### WHAT YOU WILL DO
Every entry below should come back unchanged, except that the pictures are dropped.

(DATA EXTRACTS Opens)

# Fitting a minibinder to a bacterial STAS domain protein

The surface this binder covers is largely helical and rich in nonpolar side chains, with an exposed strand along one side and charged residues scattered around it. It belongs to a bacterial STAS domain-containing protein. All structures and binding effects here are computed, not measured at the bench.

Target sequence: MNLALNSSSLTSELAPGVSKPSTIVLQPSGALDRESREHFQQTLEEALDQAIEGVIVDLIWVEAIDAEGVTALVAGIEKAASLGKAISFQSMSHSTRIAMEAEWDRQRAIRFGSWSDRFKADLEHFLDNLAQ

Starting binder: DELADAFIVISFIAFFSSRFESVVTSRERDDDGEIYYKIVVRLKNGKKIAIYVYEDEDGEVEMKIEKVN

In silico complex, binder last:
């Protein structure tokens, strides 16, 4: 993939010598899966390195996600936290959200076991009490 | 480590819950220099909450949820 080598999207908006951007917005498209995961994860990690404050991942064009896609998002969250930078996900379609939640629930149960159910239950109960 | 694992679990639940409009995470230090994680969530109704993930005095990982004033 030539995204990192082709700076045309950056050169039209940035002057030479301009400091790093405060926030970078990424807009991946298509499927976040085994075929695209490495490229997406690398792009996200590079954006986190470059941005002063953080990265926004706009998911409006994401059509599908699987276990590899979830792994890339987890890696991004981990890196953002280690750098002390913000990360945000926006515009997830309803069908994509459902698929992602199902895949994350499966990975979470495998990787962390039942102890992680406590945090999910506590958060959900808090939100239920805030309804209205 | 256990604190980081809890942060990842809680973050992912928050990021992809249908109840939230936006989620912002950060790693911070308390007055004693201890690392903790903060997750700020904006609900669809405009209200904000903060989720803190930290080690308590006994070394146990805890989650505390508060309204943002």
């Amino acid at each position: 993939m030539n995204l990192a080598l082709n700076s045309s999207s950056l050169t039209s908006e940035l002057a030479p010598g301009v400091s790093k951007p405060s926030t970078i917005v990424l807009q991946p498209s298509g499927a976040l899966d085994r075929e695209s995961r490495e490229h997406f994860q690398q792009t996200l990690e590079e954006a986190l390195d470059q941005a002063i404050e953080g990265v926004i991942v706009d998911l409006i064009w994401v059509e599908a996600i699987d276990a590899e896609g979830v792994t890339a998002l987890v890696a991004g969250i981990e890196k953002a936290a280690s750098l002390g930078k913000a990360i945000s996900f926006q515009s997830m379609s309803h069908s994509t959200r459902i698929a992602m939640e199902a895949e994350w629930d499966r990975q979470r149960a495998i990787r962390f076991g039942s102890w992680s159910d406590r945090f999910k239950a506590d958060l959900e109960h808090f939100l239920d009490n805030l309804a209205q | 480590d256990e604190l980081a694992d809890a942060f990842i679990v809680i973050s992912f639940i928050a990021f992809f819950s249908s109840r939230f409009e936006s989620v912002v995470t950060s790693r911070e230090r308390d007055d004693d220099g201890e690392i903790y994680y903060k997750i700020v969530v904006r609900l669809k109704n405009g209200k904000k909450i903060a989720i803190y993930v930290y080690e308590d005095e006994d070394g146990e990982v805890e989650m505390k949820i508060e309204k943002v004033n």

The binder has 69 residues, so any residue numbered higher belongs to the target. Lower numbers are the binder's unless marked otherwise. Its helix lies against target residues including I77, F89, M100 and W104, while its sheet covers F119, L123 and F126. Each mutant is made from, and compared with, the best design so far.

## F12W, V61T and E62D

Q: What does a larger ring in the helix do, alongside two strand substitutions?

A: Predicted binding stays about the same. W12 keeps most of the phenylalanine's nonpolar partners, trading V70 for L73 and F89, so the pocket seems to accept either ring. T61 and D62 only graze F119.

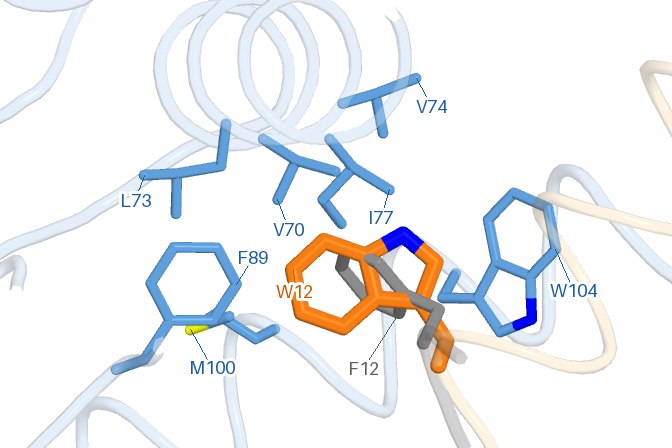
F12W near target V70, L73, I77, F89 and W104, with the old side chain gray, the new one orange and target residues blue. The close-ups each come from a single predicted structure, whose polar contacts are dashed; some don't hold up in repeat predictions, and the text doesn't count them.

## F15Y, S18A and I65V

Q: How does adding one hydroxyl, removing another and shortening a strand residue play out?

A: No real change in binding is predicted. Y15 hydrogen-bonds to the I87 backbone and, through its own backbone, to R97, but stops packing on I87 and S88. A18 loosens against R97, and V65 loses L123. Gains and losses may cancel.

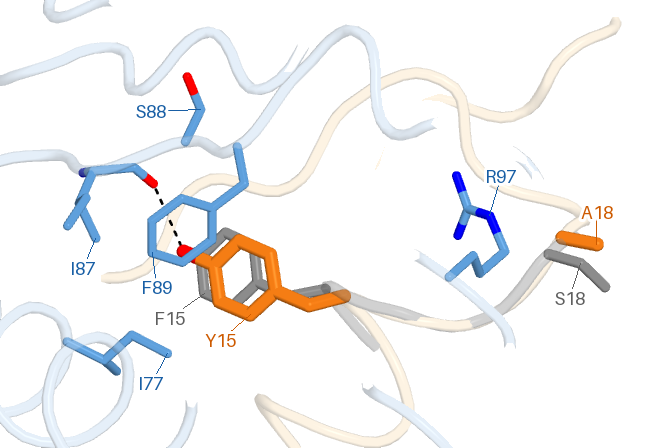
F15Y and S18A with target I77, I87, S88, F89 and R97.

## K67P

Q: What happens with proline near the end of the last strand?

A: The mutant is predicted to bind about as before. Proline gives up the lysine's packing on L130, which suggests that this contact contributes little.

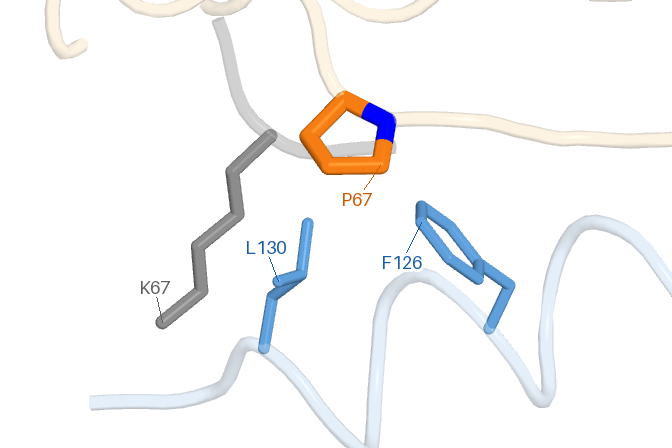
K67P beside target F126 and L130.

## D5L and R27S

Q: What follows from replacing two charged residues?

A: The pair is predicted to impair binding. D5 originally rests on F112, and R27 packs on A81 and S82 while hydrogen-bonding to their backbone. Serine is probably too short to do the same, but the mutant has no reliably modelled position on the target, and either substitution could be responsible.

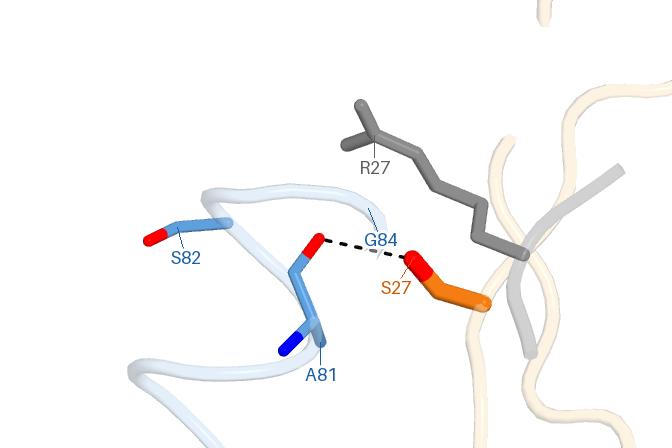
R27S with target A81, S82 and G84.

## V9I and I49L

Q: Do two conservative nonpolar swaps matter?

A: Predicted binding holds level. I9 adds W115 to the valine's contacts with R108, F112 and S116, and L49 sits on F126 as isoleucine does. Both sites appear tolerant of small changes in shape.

(DATA EXTRACTS Closes)

### RESULT BELOW
# Fitting a minibinder to a bacterial STAS domain protein

The surface this binder covers is largely helical and rich in nonpolar side chains, with an exposed strand along one side and charged residues scattered around it. It belongs to a bacterial STAS domain-containing protein. All structures and binding effects here are computed, not measured at the bench.

Target sequence: MNLALNSSSLTSELAPGVSKPSTIVLQPSGALDRESREHFQQTLEEALDQAIEGVIVDLIWVEAIDAEGVTALVAGIEKAASLGKAISFQSMSHSTRIAMEAEWDRQRAIRFGSWSDRFKADLEHFLDNLAQ

Starting binder: DELADAFIVISFIAFFSSRFESVVTSRERDDDGEIYYKIVVRLKNGKKIAIYVYEDEDGEVEMKIEKVN

In silico complex, binder last:
């Protein structure tokens, strides 16, 4: 993939010598899966390195996600936290959200076991009490 | 480590819950220099909450949820 080598999207908006951007917005498209995961994860990690404050991942064009896609998002969250930078996900379609939640629930149960159910239950109960 | 694992679990639940409009995470230090994680969530109704993930005095990982004033 030539995204990192082709700076045309950056050169039209940035002057030479301009400091790093405060926030970078990424807009991946298509499927976040085994075929695209490495490229997406690398792009996200590079954006986190470059941005002063953080990265926004706009998911409006994401059509599908699987276990590899979830792994890339987890890696991004981990890196953002280690750098002390913000990360945000926006515009997830309803069908994509459902698929992602199902895949994350499966990975979470495998990787962390039942102890992680406590945090999910506590958060959900808090939100239920805030309804209205 | 256990604190980081809890942060990842809680973050992912928050990021992809249908109840939230936006989620912002950060790693911070308390007055004693201890690392903790903060997750700020904006609900669809405009209200904000903060989720803190930290080690308590006994070394146990805890989650505390508060309204943002």
């Amino acid at each position: 993939m030539n995204l990192a080598l082709n700076s045309s999207s950056l050169t039209s908006e940035l002057a030479p010598g301009v400091s790093k951007p405060s926030t970078i917005v990424l807009q991946p498209s298509g499927a976040l899966d085994r075929e695209s995961r490495e490229h997406f994860q690398q792009t996200l990690e590079e954006a986190l390195d470059q941005a002063i404050e953080g990265v926004i991942v706009d998911l409006i064009w994401v059509e599908a996600i699987d276990a590899e896609g979830v792994t890339a998002l987890v890696a991004g969250i981990e890196k953002a936290a280690s750098l002390g930078k913000a990360i945000s996900f926006q515009s997830m379609s309803h069908s994509t959200r459902i698929a992602m939640e199902a895949e994350w629930d499966r990975q979470r149960a495998i990787r962390f076991g039942s102890w992680s159910d406590r945090f999910k239950a506590d958060l959900e109960h808090f939100l239920d009490n805030l309804a209205q | 480590d256990e604190l980081a694992d809890a942060f990842i679990v809680i973050s992912f639940i928050a990021f992809f819950s249908s109840r939230f409009e936006s989620v912002v995470t950060s790693r911070e230090r308390d007055d004693d220099g201890e690392i903790y994680y903060k997750i700020v969530v904006r609900l669809k109704n405009g209200k904000k909450i903060a989720i803190y993930v930290y080690e308590d005095e006994d070394g146990e990982v805890e989650m505390k949820i508060e309204k943002v004033n």

The binder has 69 residues, so any residue numbered higher belongs to the target. Lower numbers are the binder's unless marked otherwise. Its helix lies against target residues including I77, F89, M100 and W104, while its sheet covers F119, L123 and F126. Each mutant is made from, and compared with, the best design so far.

## F12W, V61T and E62D

Q: What does a larger ring in the helix do, alongside two strand substitutions?

A: Predicted binding stays about the same. W12 keeps most of the phenylalanine's nonpolar partners, trading V70 for L73 and F89, so the pocket seems to accept either ring. T61 and D62 only graze F119.

F12W near target V70, L73, I77, F89 and W104, with the old side chain gray, the new one orange and target residues blue. The close-ups each come from a single predicted structure, whose polar contacts are dashed; some don't hold up in repeat predictions, and the text doesn't count them.

## F15Y, S18A and I65V

Q: How does adding one hydroxyl, removing another and shortening a strand residue play out?

A: No real change in binding is predicted. Y15 hydrogen-bonds to the I87 backbone and, through its own backbone, to R97, but stops packing on I87 and S88. A18 loosens against R97, and V65 loses L123. Gains and losses may cancel.

F15Y and S18A with target I77, I87, S88, F89 and R97.

## K67P

Q: What happens with proline near the end of the last strand?

A: The mutant is predicted to bind about as before. Proline gives up the lysine's packing on L130, which suggests that this contact contributes little.

K67P beside target F126 and L130.

## D5L and R27S

Q: What follows from replacing two charged residues?

A: The pair is predicted to impair binding. D5 originally rests on F112, and R27 packs on A81 and S82 while hydrogen-bonding to their backbone. Serine is probably too short to do the same, but the mutant has no reliably modelled position on the target, and either substitution could be responsible.

R27S with target A81, S82 and G84.

## V9I and I49L

Q: Do two conservative nonpolar swaps matter?

A: Predicted binding holds level. I9 adds W115 to the valine's contacts with R108, F112 and S116, and L49 sits on F126 as isoleucine does. Both sites appear tolerant of small changes in shape.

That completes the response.